Tens of thousands of residents lost heating and hot water amid Iceland’s winter, as lava covered a pipe that carries hot water from a power plant to towns, prompting a state of emergency, writes the New York Times’ Egill Bjarnason and Emma Bubola.

At 5:30 a.m. local time on Thursday, intense seismic activity began northeast of the nearby Mount Sýlingarfell. Thirty minutes later, the eruption began from a fissure stretching almost two miles long, according to the Icelandic Meteorological Office. As of Friday afternoon local time, the eruption appeared to be ending.

After centuries without volcanic activity in the region, “people thought this area was fairly safe,” Dave McGarvie, a volcanologist who has worked in Iceland, tells Marco Di Marco of the Associated Press (AP). “It’s been a bit of a shock that it has come back to life.”

Fissure eruptions occur along lengthy, narrow lines of breakage and feed lava flows that can travel large distances, according to the United States. National Park Service. The eruption’s lava fountains reached between about 160 and 260 feet high, and the volcanic plume, a mixture of magmatic gases like volcanic particles and water vapor, stretched almost two miles into the air.

Schools, gyms and swimming pools in nearby towns were closed due to the loss of heat and hot water, and officials evacuated guests from the popular Blue Lagoon geothermal spa. The town of Grindavík, the closest population center to the volcano, had already been evacuated before the most recent January eruption, and residents had not returned yet, per the New York Times.

Prior to this week, the volcano had already erupted in mid-December and mid-January. The Icelandic Meteorological Office had warned last week that magma was accumulating, nearing the volume that precipitated January’s eruption and signaling that another eruption can be days or weeks away.

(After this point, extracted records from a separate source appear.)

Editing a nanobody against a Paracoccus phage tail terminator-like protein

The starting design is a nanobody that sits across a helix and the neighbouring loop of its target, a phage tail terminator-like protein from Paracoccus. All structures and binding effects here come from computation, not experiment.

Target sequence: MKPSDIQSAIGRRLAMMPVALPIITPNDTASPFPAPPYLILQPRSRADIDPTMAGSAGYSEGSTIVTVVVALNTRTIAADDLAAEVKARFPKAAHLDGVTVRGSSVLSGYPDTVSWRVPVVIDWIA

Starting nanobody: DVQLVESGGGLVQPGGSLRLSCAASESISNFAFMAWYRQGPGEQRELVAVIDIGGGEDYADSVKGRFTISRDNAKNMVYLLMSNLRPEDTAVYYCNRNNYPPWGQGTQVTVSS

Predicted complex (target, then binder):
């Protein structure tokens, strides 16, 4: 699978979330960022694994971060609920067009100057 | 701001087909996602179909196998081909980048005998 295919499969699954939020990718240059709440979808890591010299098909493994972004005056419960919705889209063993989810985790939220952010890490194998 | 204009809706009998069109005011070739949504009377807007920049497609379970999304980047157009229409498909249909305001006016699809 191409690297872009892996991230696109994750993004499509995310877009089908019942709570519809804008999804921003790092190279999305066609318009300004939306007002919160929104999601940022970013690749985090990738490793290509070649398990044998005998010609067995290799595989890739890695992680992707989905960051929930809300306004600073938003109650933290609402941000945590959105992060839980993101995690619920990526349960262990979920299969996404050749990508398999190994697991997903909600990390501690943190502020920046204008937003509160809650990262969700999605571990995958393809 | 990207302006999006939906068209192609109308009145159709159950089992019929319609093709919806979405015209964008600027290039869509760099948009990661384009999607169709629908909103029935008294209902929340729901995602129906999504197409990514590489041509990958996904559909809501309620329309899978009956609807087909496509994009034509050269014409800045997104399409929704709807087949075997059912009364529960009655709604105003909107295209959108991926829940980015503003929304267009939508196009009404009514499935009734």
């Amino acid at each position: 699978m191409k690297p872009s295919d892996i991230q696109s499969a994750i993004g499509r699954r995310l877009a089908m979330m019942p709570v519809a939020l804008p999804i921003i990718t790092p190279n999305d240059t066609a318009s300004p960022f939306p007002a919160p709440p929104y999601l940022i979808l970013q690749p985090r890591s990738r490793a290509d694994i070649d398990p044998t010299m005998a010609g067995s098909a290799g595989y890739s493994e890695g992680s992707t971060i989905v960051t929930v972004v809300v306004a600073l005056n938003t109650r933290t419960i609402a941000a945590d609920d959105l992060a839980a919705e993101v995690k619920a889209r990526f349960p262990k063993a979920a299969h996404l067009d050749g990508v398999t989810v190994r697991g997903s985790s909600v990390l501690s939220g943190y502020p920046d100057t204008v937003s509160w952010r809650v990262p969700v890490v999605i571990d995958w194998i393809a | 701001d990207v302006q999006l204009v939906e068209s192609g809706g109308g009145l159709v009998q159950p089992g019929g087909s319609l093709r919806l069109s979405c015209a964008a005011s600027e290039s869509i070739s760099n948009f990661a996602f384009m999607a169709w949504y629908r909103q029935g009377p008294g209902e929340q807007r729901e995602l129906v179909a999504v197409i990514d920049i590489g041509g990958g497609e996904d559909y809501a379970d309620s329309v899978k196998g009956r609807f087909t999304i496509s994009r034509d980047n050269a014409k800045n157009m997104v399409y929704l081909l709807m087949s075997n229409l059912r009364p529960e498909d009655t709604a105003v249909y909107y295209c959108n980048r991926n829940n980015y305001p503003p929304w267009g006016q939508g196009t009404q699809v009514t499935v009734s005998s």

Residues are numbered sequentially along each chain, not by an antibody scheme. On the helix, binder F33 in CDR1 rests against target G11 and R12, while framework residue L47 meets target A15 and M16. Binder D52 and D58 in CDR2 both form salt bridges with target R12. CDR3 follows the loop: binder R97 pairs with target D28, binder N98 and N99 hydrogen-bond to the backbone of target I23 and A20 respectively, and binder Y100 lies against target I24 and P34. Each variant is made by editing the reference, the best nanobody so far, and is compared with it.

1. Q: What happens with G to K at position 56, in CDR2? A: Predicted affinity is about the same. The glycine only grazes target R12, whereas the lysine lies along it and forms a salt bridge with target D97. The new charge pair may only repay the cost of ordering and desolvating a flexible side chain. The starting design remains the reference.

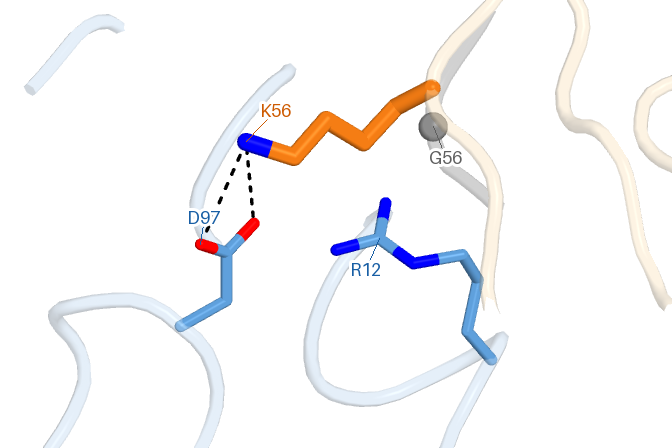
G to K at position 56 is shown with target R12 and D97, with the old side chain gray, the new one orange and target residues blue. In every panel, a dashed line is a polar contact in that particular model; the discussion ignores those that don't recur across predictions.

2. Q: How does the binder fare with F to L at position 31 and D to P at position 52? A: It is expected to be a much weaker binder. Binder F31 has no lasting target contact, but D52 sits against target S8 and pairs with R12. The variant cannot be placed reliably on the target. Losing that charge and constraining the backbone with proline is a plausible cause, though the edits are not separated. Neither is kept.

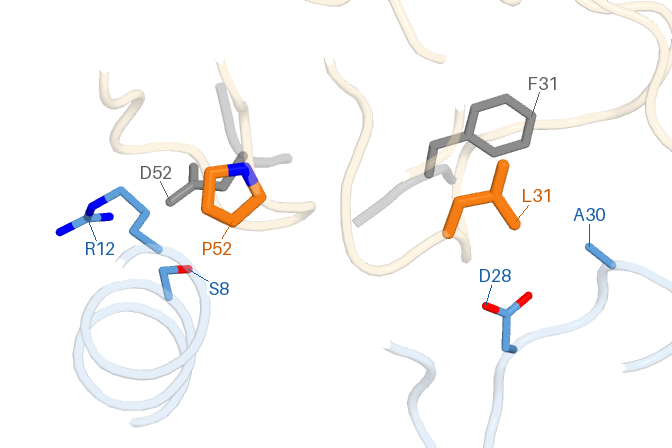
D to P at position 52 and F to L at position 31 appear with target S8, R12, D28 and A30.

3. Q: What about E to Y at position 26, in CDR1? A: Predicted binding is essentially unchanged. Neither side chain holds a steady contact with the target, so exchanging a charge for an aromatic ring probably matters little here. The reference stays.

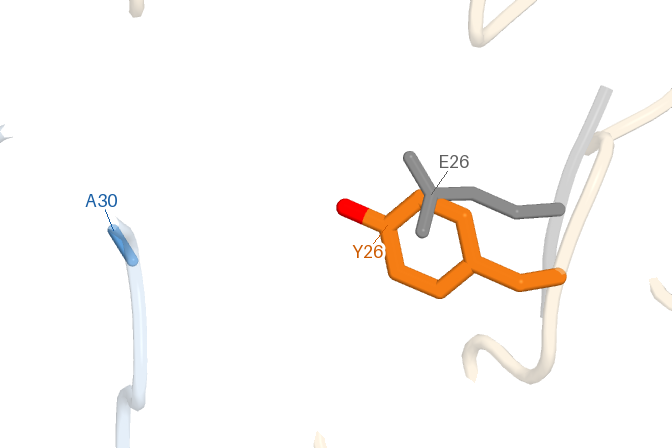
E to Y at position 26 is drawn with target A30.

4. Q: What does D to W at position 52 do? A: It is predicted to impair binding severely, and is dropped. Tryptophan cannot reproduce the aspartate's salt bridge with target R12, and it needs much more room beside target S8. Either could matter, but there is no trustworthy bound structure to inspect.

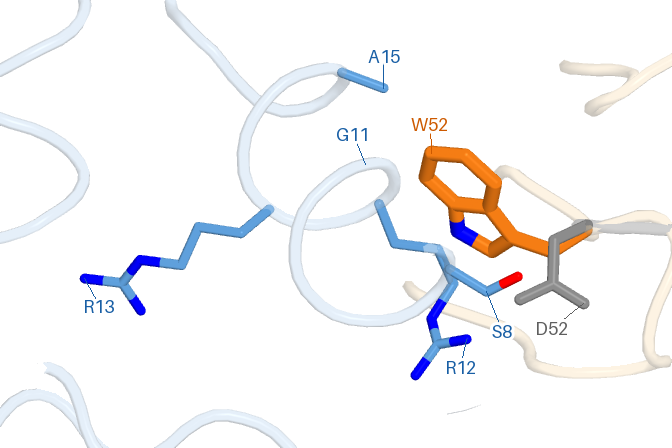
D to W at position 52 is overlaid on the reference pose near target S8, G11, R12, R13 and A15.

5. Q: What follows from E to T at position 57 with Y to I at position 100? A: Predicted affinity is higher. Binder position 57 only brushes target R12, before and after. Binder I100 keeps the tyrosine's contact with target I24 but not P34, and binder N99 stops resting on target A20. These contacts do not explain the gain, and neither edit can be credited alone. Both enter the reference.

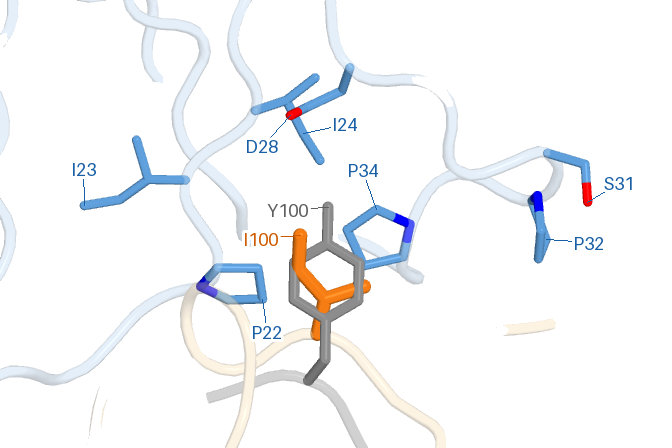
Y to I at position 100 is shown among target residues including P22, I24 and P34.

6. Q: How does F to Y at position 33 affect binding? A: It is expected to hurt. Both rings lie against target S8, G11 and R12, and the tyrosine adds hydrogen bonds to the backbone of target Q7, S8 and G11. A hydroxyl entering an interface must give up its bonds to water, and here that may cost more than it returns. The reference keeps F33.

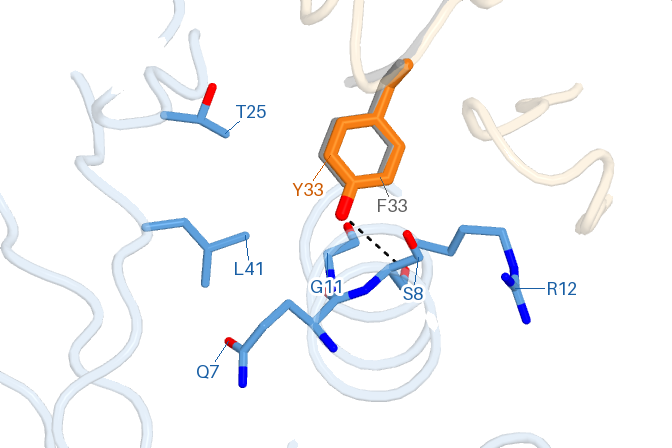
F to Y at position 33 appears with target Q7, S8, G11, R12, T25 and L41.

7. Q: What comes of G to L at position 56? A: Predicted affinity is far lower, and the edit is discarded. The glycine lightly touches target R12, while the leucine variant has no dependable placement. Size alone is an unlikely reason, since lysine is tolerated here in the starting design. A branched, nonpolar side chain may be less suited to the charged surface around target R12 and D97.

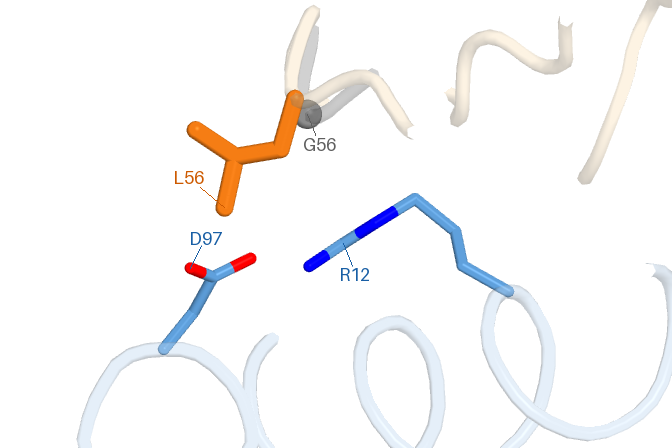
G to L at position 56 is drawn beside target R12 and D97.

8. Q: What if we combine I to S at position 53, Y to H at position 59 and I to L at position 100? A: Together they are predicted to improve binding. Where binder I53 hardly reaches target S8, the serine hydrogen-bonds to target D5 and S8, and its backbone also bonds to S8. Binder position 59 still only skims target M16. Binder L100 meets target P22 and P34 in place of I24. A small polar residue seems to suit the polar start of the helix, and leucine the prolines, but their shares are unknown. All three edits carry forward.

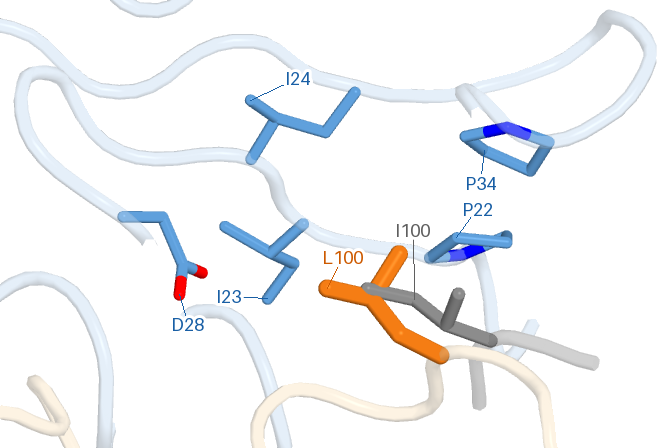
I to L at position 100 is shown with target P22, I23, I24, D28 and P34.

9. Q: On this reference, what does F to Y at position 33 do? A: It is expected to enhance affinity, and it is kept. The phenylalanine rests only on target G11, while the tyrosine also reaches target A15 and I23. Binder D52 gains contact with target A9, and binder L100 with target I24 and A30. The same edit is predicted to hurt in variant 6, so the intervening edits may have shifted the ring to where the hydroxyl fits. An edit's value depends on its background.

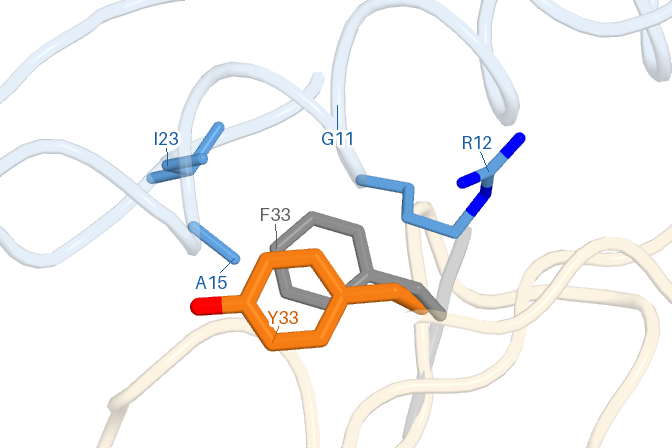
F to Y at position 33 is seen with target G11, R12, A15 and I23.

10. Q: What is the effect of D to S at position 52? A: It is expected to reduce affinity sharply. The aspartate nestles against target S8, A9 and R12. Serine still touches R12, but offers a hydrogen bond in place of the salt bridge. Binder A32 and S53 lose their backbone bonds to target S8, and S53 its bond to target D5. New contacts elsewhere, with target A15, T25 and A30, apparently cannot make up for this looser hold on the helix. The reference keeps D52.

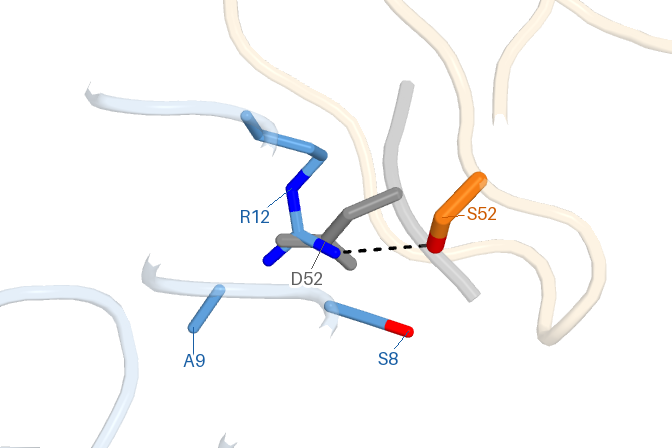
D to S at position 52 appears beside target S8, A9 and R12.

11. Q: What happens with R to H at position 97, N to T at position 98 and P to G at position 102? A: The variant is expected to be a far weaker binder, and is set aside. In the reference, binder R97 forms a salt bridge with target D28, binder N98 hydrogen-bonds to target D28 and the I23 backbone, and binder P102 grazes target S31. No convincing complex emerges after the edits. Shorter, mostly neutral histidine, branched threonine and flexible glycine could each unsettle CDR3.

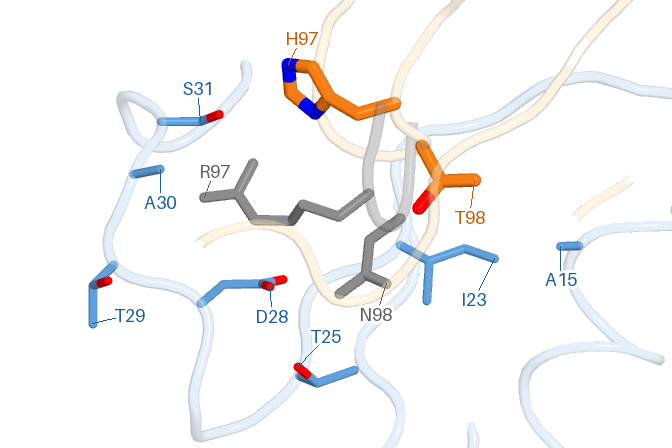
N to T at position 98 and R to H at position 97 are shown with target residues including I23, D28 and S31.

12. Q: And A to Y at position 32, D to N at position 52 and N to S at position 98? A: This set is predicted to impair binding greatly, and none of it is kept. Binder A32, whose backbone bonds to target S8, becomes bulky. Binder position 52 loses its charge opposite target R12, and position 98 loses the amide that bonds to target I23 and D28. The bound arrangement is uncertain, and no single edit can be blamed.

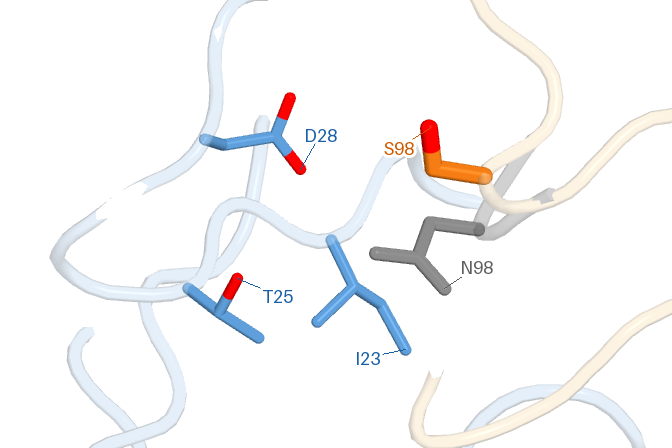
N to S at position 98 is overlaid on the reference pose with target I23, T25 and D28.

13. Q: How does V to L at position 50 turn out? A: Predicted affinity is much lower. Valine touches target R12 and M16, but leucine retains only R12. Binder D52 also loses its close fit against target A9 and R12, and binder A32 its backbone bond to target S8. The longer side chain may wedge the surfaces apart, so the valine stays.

A drone flight around noon local time on Friday didn’t see any eruption activity, and sensors were no longer detecting volcanic tremors, pointing to the possible end of the event.

But future volcanic activity is still on the table.

“There’s no hint that there is a bigger eruption on the way; but what we do know is that magma is still flowing into the crust and being stored for a while and then occasionally bursting out in an eruption,” David Pyle, a volcanologist at the University of Oxford in the United Kingdom, tells the Washington Post’s Kasha Patel in an email. “We have now seen this same pattern since late October, and it looks like it will continue into the future.”

Lava flows and smoke billows from a fissure in the ground in the dark

Lava flows after a volcanic eruption near the town of Grindavík in Iceland early Thursday morning. The town had previously been evacuated prior to an earlier eruption.

Iceland Civil Defense / Handout / Anadolu via Getty Images

While the recent eruption was unlikely to be a direct threat to Grindavík, “it can pose some threat to the road to Grindavík and it can pose some threat to the power plant and even to the Blue Lagoon,” Ari Trausti Gudmundsson, an Icelandic geophysicist, tells Reuters. Lava had spread over the exit road from the Blue Lagoon.

The activity occurred in Iceland’s West Volcanic Zone, which, until 2021, hadn’t been active since 1200, according to the Washington Post.

“It is possible (but still uncertain) that magmatic activity has shifted to the [West Volcanic Zone], and that it will experience several eruptions for decades or centuries to come,” Thomas Algeo, a geologist at the University of Cincinnati, writes in an email to the Post.

It’s unclear whether residents will ever be able to return permanently to Grindavík. “I think at the moment there is the resignation, the stoical resignation, that, for the foreseeable future, the town is basically uninhabitable,” McGarvie tells the AP.

Unndor Sigurdsson, a schoolteacher from Grindavík, tells the New York Times that he saw the recent eruption while driving to work, after watching his home get destroyed in an earlier eruption. “I feel numb at this point,” he says to the publication.